┌──

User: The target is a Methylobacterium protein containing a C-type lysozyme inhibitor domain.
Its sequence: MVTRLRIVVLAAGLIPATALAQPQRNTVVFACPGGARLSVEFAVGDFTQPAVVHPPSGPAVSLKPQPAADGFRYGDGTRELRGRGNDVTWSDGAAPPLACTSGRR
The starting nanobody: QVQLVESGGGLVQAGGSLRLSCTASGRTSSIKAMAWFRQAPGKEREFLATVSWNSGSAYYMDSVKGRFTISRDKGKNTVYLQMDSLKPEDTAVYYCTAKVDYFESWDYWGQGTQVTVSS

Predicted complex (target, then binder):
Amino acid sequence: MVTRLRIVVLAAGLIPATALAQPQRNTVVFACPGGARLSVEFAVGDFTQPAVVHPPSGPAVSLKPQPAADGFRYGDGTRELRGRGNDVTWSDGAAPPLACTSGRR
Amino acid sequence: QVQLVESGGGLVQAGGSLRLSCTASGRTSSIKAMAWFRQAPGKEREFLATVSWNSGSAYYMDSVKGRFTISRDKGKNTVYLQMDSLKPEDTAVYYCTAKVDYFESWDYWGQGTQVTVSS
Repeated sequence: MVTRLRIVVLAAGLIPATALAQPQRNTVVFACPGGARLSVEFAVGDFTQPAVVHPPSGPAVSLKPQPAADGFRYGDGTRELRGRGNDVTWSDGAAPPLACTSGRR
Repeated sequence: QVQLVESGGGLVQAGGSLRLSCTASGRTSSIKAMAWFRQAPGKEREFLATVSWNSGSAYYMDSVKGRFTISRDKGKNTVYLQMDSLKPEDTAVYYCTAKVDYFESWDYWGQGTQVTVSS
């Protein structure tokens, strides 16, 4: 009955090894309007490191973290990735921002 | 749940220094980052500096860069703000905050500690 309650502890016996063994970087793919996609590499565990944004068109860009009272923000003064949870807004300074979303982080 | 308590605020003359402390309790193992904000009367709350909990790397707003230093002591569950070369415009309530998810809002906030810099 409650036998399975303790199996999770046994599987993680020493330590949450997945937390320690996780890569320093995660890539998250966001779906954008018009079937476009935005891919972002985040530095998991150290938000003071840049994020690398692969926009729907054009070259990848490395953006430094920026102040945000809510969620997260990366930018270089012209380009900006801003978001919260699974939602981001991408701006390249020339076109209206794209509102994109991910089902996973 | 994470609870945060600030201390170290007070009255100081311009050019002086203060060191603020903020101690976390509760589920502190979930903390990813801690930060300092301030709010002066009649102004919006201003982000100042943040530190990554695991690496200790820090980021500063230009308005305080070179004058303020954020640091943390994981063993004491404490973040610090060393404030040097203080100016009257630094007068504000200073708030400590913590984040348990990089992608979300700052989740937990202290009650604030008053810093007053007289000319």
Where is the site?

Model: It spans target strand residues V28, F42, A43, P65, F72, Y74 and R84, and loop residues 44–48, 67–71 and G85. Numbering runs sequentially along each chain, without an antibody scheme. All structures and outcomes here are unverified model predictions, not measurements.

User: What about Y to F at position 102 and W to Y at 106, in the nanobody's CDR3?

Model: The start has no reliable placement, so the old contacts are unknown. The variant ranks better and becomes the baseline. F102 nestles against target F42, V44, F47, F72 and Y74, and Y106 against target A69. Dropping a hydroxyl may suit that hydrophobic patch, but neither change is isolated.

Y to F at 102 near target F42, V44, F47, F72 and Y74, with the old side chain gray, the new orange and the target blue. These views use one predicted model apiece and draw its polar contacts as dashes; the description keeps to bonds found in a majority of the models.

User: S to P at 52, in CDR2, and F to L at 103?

└──

WHAT TO DO: Output each line of the records above exactly.

SOLUTION TO THE EXERCISE:
User: The target is a Methylobacterium protein containing a C-type lysozyme inhibitor domain.
Its sequence: MVTRLRIVVLAAGLIPATALAQPQRNTVVFACPGGARLSVEFAVGDFTQPAVVHPPSGPAVSLKPQPAADGFRYGDGTRELRGRGNDVTWSDGAAPPLACTSGRR
The starting nanobody: QVQLVESGGGLVQAGGSLRLSCTASGRTSSIKAMAWFRQAPGKEREFLATVSWNSGSAYYMDSVKGRFTISRDKGKNTVYLQMDSLKPEDTAVYYCTAKVDYFESWDYWGQGTQVTVSS

Predicted complex (target, then binder):
Amino acid sequence: MVTRLRIVVLAAGLIPATALAQPQRNTVVFACPGGARLSVEFAVGDFTQPAVVHPPSGPAVSLKPQPAADGFRYGDGTRELRGRGNDVTWSDGAAPPLACTSGRR
Amino acid sequence: QVQLVESGGGLVQAGGSLRLSCTASGRTSSIKAMAWFRQAPGKEREFLATVSWNSGSAYYMDSVKGRFTISRDKGKNTVYLQMDSLKPEDTAVYYCTAKVDYFESWDYWGQGTQVTVSS
Repeated sequence: MVTRLRIVVLAAGLIPATALAQPQRNTVVFACPGGARLSVEFAVGDFTQPAVVHPPSGPAVSLKPQPAADGFRYGDGTRELRGRGNDVTWSDGAAPPLACTSGRR
Repeated sequence: QVQLVESGGGLVQAGGSLRLSCTASGRTSSIKAMAWFRQAPGKEREFLATVSWNSGSAYYMDSVKGRFTISRDKGKNTVYLQMDSLKPEDTAVYYCTAKVDYFESWDYWGQGTQVTVSS
């Protein structure tokens, strides 16, 4: 009955090894309007490191973290990735921002 | 749940220094980052500096860069703000905050500690 309650502890016996063994970087793919996609590499565990944004068109860009009272923000003064949870807004300074979303982080 | 308590605020003359402390309790193992904000009367709350909990790397707003230093002591569950070369415009309530998810809002906030810099 409650036998399975303790199996999770046994599987993680020493330590949450997945937390320690996780890569320093995660890539998250966001779906954008018009079937476009935005891919972002985040530095998991150290938000003071840049994020690398692969926009729907054009070259990848490395953006430094920026102040945000809510969620997260990366930018270089012209380009900006801003978001919260699974939602981001991408701006390249020339076109209206794209509102994109991910089902996973 | 994470609870945060600030201390170290007070009255100081311009050019002086203060060191603020903020101690976390509760589920502190979930903390990813801690930060300092301030709010002066009649102004919006201003982000100042943040530190990554695991690496200790820090980021500063230009308005305080070179004058303020954020640091943390994981063993004491404490973040610090060393404030040097203080100016009257630094007068504000200073708030400590913590984040348990990089992608979300700052989740937990202290009650604030008053810093007053007289000319």
Where is the site?

Model: It spans target strand residues V28, F42, A43, P65, F72, Y74 and R84, and loop residues 44–48, 67–71 and G85. Numbering runs sequentially along each chain, without an antibody scheme. All structures and outcomes here are unverified model predictions, not measurements.

User: What about Y to F at position 102 and W to Y at 106, in the nanobody's CDR3?

Model: The start has no reliable placement, so the old contacts are unknown. The variant ranks better and becomes the baseline. F102 nestles against target F42, V44, F47, F72 and Y74, and Y106 against target A69. Dropping a hydroxyl may suit that hydrophobic patch, but neither change is isolated.

Y to F at 102 near target F42, V44, F47, F72 and Y74, with the old side chain gray, the new orange and the target blue. These views use one predicted model apiece and draw its polar contacts as dashes; the description keeps to bonds found in a majority of the models.

User: S to P at 52, in CDR2, and F to L at 103?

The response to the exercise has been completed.